(Source data)

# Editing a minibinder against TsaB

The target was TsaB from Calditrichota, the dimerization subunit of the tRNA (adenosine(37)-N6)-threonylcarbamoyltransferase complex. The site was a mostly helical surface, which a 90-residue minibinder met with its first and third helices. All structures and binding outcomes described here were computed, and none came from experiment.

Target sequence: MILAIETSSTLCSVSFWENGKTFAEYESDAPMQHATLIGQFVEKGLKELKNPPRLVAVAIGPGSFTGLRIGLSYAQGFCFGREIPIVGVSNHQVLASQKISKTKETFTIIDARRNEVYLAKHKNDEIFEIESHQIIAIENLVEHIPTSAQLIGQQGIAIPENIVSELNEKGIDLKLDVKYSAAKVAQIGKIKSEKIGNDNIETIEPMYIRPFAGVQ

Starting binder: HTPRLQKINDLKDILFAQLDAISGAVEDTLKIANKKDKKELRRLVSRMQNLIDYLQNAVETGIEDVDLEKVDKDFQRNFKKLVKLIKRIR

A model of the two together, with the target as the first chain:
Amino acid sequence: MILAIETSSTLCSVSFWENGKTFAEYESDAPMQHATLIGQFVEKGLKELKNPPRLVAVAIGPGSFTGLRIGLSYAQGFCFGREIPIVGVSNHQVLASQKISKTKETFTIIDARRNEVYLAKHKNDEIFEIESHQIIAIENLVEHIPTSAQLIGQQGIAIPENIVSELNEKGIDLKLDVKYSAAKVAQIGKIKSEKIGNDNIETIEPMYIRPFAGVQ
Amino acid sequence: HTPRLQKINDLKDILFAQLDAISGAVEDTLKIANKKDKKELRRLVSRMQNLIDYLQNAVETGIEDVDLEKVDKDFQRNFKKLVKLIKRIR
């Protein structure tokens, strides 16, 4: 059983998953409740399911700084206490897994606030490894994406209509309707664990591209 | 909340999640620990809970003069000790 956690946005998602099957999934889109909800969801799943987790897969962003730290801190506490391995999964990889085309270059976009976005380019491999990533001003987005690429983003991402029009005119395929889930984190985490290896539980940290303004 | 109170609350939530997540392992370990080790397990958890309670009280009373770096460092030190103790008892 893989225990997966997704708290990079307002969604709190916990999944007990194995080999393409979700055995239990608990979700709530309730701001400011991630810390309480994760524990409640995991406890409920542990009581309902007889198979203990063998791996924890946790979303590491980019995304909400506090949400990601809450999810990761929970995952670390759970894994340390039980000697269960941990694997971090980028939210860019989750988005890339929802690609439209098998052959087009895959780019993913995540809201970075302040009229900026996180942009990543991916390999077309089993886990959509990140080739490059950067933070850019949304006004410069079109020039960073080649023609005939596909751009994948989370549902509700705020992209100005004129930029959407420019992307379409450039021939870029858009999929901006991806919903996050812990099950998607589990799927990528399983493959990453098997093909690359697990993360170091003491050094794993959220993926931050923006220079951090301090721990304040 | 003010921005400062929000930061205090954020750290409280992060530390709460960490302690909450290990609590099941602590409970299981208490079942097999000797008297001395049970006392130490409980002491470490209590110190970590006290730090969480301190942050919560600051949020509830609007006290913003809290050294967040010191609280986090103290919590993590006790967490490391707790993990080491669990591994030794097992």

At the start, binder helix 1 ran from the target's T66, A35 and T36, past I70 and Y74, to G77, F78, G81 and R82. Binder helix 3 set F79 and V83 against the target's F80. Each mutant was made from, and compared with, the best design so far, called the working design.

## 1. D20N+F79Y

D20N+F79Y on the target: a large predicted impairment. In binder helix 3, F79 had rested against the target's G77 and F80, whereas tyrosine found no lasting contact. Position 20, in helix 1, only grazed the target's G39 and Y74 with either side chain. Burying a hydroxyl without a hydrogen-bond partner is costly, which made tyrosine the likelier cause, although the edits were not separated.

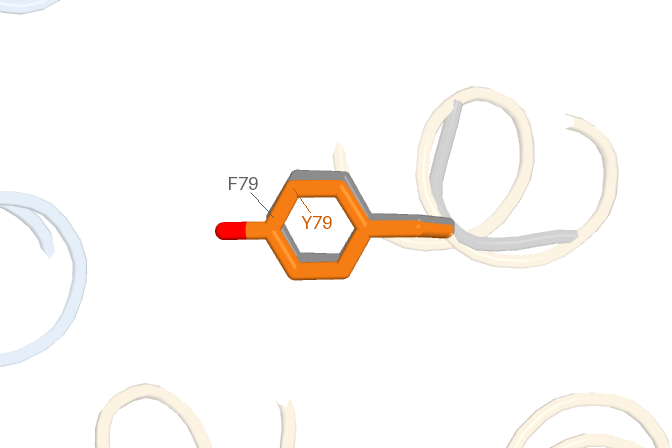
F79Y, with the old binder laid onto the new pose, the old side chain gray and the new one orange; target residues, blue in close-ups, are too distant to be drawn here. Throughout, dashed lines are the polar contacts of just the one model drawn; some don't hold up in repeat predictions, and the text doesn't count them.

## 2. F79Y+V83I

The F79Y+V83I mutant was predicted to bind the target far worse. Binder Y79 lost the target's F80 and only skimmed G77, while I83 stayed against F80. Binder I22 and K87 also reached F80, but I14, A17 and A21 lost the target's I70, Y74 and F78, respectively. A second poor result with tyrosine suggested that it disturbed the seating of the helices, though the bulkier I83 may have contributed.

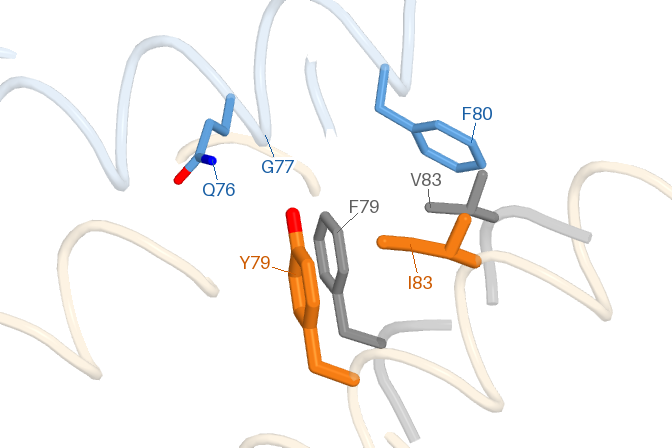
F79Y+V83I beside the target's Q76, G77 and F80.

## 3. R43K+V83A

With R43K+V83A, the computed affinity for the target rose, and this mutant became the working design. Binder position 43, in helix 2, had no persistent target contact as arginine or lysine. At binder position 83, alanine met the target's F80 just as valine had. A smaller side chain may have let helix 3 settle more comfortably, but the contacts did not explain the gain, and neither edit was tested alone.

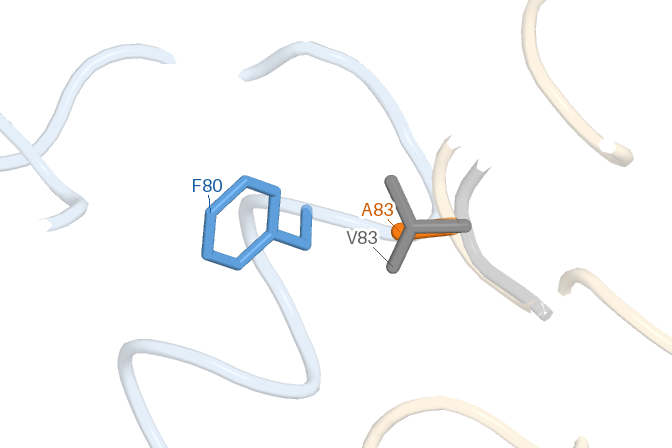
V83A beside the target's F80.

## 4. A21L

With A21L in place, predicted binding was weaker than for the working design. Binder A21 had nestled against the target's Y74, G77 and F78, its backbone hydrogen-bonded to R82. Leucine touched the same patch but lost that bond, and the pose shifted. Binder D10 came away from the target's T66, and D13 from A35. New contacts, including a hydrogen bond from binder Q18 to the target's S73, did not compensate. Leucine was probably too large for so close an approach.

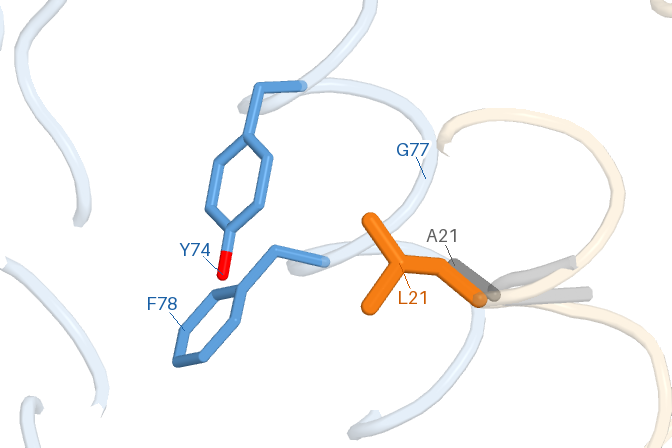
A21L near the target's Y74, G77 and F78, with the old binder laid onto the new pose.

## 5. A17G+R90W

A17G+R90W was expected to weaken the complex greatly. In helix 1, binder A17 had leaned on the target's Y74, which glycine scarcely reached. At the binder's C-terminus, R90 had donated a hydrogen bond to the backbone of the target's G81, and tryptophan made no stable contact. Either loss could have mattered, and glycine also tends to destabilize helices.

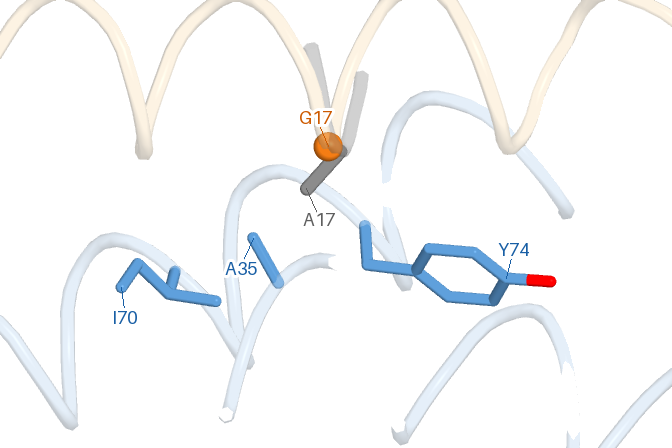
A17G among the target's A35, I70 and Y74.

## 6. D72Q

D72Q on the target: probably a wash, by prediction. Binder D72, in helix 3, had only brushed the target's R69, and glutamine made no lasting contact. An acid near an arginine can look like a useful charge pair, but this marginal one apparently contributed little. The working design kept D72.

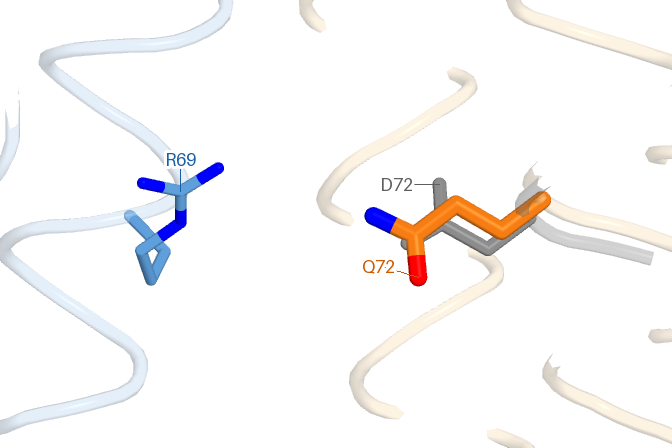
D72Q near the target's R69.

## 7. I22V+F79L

Work instructions => Say how many lines of the entries above hold the string "laid", and say nothing besides the number.

Completed task => 2